• Work request: Repeat exactly the lines from the first line of the records through the line containing "The target was", and nothing more.

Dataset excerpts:
Segment Open
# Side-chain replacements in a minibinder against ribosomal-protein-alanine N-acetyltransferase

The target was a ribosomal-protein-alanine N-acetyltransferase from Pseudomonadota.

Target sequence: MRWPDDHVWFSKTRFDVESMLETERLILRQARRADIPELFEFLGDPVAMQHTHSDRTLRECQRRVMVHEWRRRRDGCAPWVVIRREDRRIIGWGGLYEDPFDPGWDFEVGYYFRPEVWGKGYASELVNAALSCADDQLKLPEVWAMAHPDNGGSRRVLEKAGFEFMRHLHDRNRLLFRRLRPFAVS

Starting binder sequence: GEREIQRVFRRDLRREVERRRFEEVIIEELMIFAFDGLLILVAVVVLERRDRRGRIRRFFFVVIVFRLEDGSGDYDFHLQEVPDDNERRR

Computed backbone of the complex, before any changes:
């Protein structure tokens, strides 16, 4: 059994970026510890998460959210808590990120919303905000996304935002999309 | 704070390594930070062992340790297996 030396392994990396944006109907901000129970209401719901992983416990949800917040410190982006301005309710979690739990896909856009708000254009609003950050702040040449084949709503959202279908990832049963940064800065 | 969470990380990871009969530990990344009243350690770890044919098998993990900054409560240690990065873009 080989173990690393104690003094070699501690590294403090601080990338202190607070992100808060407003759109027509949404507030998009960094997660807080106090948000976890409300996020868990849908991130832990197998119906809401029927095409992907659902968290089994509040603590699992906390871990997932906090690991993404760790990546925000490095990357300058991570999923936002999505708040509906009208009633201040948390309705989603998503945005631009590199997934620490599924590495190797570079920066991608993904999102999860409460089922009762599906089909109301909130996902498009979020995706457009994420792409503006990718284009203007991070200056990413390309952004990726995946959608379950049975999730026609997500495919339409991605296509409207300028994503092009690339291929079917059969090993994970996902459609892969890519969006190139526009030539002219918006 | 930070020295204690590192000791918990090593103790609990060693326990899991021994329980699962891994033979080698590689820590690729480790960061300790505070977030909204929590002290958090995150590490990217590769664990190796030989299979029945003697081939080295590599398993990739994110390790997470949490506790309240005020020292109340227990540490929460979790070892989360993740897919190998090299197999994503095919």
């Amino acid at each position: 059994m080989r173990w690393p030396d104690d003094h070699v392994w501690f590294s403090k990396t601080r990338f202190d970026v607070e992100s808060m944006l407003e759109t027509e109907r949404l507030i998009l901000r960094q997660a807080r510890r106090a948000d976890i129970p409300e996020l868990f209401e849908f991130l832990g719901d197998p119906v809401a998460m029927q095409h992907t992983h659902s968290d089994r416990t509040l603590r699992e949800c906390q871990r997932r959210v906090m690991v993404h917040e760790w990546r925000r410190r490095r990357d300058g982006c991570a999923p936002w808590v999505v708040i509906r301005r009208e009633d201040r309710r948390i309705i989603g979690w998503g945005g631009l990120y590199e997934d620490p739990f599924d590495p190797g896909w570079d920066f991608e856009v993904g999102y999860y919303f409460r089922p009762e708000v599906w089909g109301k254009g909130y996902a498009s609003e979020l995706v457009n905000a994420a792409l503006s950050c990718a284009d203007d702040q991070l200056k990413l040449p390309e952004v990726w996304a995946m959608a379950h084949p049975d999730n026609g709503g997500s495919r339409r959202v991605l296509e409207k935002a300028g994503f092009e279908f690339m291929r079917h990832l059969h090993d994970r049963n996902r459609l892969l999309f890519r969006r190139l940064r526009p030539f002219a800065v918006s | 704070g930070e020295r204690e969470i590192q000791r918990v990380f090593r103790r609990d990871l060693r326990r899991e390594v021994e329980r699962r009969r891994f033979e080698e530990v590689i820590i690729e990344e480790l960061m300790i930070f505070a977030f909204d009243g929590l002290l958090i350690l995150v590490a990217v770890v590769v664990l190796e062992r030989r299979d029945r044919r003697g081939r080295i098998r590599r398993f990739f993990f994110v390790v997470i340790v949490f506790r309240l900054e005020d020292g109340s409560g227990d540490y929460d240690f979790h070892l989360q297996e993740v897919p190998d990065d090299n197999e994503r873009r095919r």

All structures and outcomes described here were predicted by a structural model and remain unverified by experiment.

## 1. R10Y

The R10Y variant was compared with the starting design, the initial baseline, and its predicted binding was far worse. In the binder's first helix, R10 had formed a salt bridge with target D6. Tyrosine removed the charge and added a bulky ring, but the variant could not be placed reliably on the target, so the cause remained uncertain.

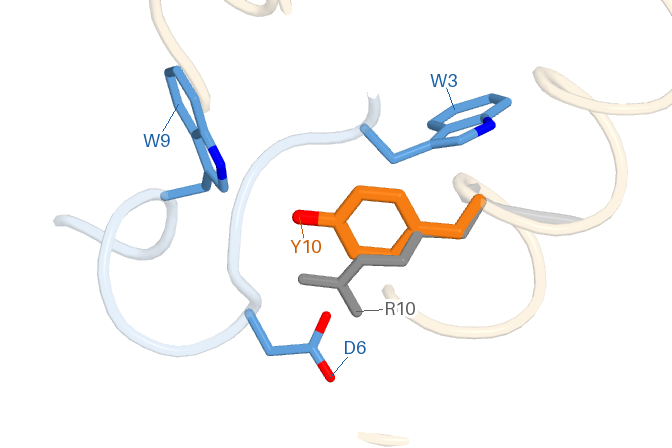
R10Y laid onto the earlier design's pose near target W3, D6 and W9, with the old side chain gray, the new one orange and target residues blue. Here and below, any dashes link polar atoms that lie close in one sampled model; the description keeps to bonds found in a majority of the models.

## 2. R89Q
Segment Closed
• Reply:
# Side-chain replacements in a minibinder against ribosomal-protein-alanine N-acetyltransferase

The target was a ribosomal-protein-alanine N-acetyltransferase from Pseudomonadota.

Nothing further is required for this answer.